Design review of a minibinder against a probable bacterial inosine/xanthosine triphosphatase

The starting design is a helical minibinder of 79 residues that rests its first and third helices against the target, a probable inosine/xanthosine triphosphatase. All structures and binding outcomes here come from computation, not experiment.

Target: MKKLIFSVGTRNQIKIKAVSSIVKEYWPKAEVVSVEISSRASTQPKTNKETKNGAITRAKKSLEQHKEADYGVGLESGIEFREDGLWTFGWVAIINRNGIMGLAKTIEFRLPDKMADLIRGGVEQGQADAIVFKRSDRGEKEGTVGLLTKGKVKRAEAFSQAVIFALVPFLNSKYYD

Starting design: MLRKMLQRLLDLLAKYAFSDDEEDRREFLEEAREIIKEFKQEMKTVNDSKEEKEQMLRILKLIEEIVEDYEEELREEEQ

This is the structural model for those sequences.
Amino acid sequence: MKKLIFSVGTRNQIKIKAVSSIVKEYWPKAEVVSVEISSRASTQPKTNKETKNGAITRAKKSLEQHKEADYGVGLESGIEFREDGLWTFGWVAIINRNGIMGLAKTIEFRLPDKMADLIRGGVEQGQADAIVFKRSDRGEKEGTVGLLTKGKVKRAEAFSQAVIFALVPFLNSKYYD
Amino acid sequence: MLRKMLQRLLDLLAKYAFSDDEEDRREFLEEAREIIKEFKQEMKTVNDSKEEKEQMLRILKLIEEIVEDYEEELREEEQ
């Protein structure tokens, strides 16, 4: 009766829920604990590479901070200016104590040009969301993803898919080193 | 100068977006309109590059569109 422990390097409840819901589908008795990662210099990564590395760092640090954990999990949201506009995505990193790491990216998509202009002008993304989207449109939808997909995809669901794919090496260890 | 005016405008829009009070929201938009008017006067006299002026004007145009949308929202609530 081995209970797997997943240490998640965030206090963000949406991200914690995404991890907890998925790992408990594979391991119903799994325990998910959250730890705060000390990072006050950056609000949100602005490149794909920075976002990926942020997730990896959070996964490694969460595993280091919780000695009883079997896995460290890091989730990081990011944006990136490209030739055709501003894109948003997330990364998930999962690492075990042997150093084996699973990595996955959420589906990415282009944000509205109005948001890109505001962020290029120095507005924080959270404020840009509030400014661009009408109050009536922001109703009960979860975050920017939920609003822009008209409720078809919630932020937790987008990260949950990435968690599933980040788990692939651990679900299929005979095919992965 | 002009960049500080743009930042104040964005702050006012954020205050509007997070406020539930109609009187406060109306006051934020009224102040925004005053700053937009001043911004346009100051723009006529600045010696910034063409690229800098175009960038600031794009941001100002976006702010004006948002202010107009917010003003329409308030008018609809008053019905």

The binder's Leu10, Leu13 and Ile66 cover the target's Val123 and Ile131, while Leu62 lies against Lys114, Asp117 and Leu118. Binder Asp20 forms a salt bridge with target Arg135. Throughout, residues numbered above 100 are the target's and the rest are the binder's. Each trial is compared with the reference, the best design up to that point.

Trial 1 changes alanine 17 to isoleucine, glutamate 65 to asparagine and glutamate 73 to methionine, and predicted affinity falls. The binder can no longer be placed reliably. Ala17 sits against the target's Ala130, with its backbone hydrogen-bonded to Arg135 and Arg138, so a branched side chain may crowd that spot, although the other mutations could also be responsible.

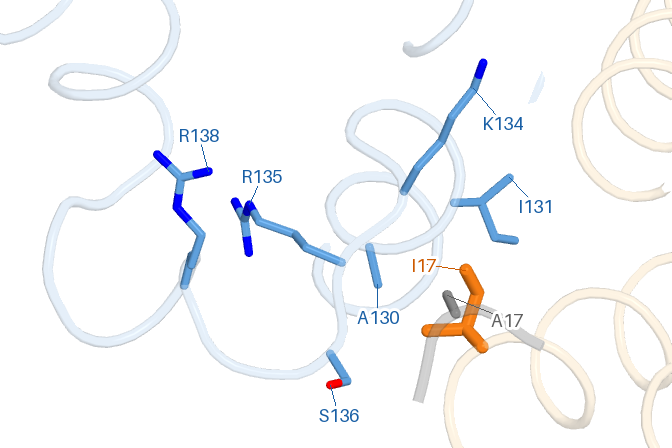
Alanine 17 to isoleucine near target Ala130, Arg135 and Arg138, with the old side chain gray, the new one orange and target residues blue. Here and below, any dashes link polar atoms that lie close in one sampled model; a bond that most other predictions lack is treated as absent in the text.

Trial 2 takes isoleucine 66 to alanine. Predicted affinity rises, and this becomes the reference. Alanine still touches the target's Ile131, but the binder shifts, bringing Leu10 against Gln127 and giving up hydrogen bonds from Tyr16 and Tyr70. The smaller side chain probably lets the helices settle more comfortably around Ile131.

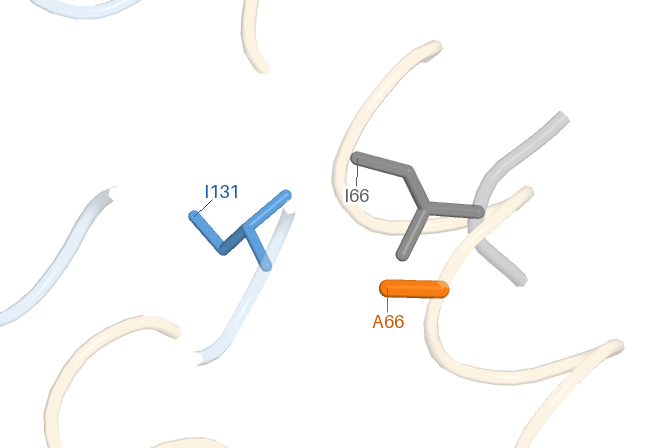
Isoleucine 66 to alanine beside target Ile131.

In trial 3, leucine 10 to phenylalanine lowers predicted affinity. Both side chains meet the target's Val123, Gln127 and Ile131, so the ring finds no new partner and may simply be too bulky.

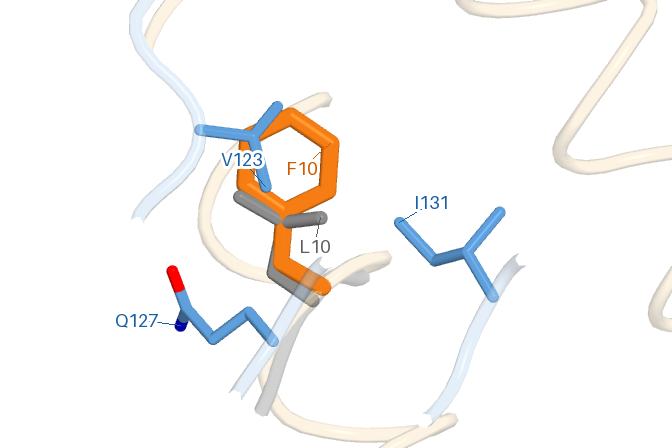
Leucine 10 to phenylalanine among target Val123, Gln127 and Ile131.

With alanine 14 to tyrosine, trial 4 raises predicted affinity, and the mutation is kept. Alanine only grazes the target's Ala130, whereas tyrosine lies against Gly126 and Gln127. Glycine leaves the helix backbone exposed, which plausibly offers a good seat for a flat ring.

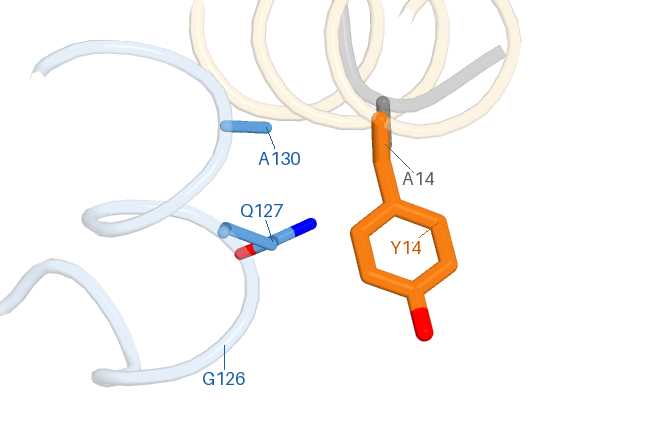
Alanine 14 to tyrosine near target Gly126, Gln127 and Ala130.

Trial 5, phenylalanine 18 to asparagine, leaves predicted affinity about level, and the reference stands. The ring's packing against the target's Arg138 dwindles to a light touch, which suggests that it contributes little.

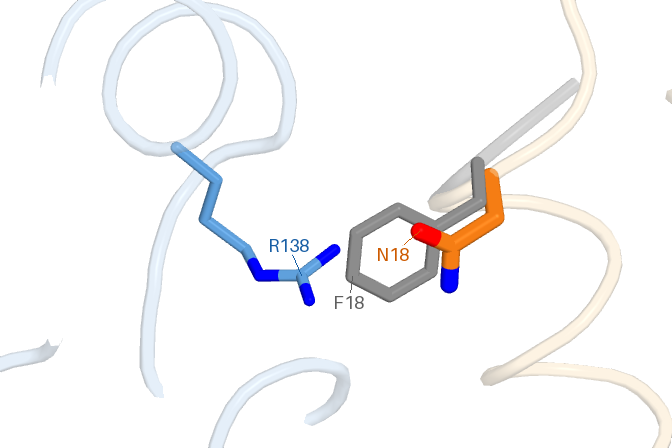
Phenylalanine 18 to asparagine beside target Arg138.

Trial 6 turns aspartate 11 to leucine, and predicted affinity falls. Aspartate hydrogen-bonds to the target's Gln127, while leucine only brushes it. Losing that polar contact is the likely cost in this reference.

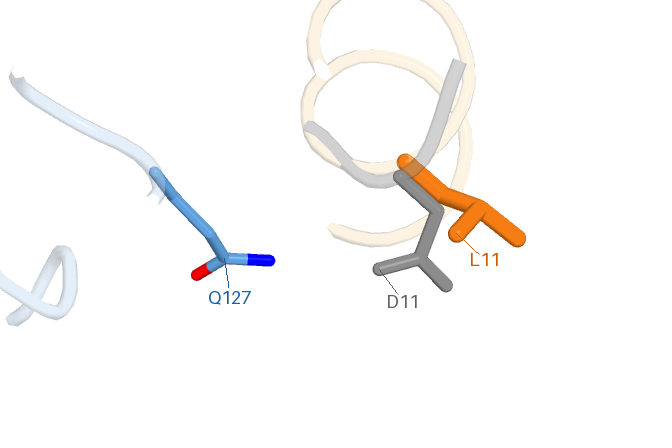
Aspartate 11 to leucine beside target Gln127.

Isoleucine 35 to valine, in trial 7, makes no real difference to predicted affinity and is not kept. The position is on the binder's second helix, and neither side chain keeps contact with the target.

********

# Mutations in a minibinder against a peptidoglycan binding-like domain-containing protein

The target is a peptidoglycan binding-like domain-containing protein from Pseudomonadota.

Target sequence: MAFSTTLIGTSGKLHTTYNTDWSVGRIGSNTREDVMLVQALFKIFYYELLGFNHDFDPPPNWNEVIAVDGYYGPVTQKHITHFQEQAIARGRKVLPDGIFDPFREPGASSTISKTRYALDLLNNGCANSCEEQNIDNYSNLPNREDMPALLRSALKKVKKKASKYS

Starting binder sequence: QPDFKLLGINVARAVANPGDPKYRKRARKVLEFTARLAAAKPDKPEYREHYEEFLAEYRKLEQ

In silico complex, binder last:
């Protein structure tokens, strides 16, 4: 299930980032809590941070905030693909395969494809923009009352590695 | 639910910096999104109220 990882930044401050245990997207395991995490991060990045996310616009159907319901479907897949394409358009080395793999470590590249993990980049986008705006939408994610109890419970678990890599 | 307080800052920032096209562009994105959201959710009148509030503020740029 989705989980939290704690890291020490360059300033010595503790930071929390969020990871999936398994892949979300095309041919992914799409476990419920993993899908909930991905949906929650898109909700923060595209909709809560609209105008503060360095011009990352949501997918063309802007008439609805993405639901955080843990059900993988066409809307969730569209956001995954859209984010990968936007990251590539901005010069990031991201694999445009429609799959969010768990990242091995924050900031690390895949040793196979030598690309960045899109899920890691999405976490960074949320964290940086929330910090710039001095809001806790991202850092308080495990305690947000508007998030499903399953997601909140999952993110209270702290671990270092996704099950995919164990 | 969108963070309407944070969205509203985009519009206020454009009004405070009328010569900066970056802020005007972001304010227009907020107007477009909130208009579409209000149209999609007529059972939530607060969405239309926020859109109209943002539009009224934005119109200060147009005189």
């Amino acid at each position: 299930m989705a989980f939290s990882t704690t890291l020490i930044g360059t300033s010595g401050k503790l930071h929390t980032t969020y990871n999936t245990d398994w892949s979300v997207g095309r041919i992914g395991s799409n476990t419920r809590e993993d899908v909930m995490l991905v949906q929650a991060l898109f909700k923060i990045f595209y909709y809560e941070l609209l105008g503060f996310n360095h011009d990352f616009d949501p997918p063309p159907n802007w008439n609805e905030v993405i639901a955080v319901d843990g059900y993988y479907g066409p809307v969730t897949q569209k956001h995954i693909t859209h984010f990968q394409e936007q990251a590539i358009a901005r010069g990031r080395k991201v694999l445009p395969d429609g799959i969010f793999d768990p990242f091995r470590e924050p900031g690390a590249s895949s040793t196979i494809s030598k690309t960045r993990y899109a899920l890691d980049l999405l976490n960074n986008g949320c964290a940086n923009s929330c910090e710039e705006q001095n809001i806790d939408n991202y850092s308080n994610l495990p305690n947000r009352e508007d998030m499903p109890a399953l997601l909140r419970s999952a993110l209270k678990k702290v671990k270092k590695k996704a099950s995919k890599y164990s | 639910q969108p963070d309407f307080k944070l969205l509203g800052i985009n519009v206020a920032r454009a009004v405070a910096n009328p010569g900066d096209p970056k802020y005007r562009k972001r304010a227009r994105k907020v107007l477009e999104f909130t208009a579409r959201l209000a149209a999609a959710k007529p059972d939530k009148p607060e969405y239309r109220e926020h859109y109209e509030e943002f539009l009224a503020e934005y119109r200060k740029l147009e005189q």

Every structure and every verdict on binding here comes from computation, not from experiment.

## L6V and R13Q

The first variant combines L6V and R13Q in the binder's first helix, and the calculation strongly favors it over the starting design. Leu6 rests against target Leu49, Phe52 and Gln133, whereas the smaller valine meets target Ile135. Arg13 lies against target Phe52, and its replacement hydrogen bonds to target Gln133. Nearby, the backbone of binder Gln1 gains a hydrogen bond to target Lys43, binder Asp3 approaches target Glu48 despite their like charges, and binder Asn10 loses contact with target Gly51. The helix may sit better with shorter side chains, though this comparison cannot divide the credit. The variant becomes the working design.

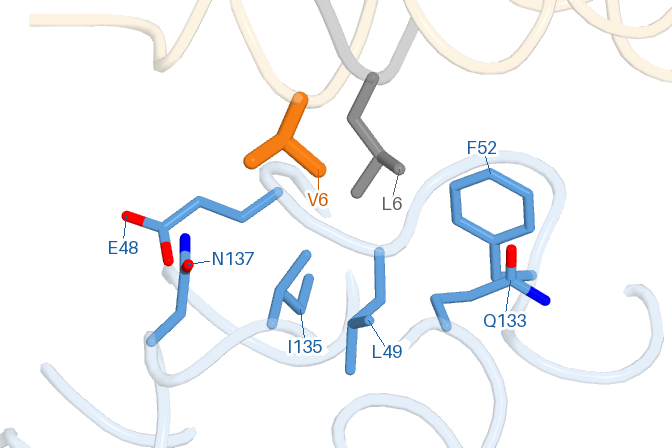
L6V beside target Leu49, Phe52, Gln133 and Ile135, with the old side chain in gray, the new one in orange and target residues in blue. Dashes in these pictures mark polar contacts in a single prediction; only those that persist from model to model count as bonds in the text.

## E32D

********

(What you will do):
The answer is the lines above from the one with "Alanine 17 to isoleucine near" to the one with "Aspartate 11 to leucine beside target Gln127.", set down exactly, with no pictures.

(Written solution):
Alanine 17 to isoleucine near target Ala130, Arg135 and Arg138, with the old side chain gray, the new one orange and target residues blue. Here and below, any dashes link polar atoms that lie close in one sampled model; a bond that most other predictions lack is treated as absent in the text.

Trial 2 takes isoleucine 66 to alanine. Predicted affinity rises, and this becomes the reference. Alanine still touches the target's Ile131, but the binder shifts, bringing Leu10 against Gln127 and giving up hydrogen bonds from Tyr16 and Tyr70. The smaller side chain probably lets the helices settle more comfortably around Ile131.

Isoleucine 66 to alanine beside target Ile131.

In trial 3, leucine 10 to phenylalanine lowers predicted affinity. Both side chains meet the target's Val123, Gln127 and Ile131, so the ring finds no new partner and may simply be too bulky.

Leucine 10 to phenylalanine among target Val123, Gln127 and Ile131.

With alanine 14 to tyrosine, trial 4 raises predicted affinity, and the mutation is kept. Alanine only grazes the target's Ala130, whereas tyrosine lies against Gly126 and Gln127. Glycine leaves the helix backbone exposed, which plausibly offers a good seat for a flat ring.

Alanine 14 to tyrosine near target Gly126, Gln127 and Ala130.

Trial 5, phenylalanine 18 to asparagine, leaves predicted affinity about level, and the reference stands. The ring's packing against the target's Arg138 dwindles to a light touch, which suggests that it contributes little.

Phenylalanine 18 to asparagine beside target Arg138.

Trial 6 turns aspartate 11 to leucine, and predicted affinity falls. Aspartate hydrogen-bonds to the target's Gln127, while leucine only brushes it. Losing that polar contact is the likely cost in this reference.

Aspartate 11 to leucine beside target Gln127.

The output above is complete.